#### What to do
For each line below that includes the word "bonds", make a copy.

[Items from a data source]
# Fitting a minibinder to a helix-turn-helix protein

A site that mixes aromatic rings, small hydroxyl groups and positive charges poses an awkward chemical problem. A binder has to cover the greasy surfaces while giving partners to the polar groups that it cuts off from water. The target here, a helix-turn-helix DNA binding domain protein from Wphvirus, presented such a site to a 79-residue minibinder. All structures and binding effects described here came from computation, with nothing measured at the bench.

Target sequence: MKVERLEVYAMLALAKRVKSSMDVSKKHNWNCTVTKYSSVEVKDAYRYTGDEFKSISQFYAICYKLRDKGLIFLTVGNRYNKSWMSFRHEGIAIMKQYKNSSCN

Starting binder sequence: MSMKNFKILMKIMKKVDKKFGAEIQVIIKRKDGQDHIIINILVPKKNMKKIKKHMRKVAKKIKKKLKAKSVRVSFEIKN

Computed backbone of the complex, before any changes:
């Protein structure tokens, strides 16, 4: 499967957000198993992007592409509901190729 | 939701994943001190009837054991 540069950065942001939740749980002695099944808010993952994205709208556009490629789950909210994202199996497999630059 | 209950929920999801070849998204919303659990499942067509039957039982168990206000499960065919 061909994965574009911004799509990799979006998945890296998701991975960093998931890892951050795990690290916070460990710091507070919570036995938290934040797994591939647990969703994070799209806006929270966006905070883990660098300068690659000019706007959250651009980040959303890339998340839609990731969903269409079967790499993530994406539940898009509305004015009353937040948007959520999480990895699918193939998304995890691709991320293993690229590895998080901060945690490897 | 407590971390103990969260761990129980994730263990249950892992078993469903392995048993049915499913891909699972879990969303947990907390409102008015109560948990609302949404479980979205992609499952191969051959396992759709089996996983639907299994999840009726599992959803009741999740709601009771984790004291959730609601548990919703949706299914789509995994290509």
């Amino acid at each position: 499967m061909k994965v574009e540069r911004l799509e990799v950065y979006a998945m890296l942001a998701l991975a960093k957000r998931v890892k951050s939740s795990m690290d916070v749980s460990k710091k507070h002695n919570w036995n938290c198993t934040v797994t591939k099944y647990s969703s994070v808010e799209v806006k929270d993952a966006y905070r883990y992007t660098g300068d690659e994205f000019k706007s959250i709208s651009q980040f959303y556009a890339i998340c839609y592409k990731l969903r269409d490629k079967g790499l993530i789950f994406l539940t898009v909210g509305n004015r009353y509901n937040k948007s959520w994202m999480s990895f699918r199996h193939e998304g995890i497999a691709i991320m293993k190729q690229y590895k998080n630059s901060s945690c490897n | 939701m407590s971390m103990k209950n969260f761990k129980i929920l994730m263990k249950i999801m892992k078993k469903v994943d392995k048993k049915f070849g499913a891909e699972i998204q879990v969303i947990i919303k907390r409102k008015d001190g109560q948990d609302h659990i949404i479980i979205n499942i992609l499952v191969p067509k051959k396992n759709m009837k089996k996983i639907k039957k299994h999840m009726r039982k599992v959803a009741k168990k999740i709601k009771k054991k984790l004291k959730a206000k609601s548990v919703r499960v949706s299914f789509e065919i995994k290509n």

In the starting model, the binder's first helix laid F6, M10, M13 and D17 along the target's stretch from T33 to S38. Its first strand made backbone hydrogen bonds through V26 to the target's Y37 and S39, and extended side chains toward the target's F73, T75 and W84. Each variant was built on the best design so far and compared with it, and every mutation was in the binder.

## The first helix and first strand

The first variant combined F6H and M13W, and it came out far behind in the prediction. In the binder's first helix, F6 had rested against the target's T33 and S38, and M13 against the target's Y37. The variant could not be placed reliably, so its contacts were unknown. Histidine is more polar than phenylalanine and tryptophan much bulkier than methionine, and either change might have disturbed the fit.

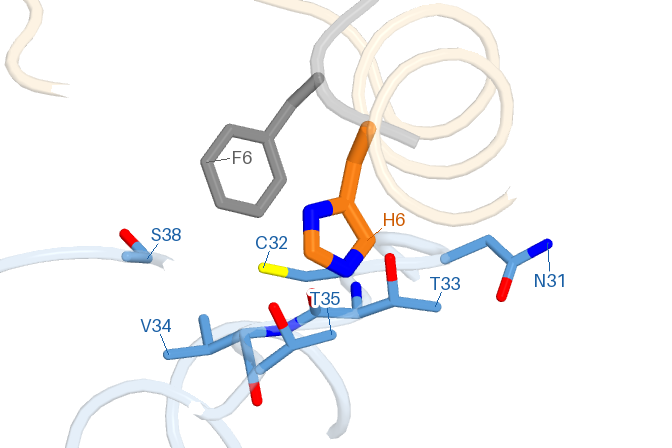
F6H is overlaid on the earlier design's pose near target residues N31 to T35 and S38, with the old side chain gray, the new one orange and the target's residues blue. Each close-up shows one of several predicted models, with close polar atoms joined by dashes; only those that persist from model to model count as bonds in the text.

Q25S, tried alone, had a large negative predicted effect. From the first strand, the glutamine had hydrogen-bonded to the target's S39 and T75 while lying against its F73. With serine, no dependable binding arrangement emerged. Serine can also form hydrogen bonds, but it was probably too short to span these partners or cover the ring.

#### Task result
In the starting model, the binder's first helix laid F6, M10, M13 and D17 along the target's stretch from T33 to S38. Its first strand made backbone hydrogen bonds through V26 to the target's Y37 and S39, and extended side chains toward the target's F73, T75 and W84. Each variant was built on the best design so far and compared with it, and every mutation was in the binder.
F6H is overlaid on the earlier design's pose near target residues N31 to T35 and S38, with the old side chain gray, the new one orange and the target's residues blue. Each close-up shows one of several predicted models, with close polar atoms joined by dashes; only those that persist from model to model count as bonds in the text.
Q25S, tried alone, had a large negative predicted effect. From the first strand, the glutamine had hydrogen-bonded to the target's S39 and T75 while lying against its F73. With serine, no dependable binding arrangement emerged. Serine can also form hydrogen bonds, but it was probably too short to span these partners or cover the ring.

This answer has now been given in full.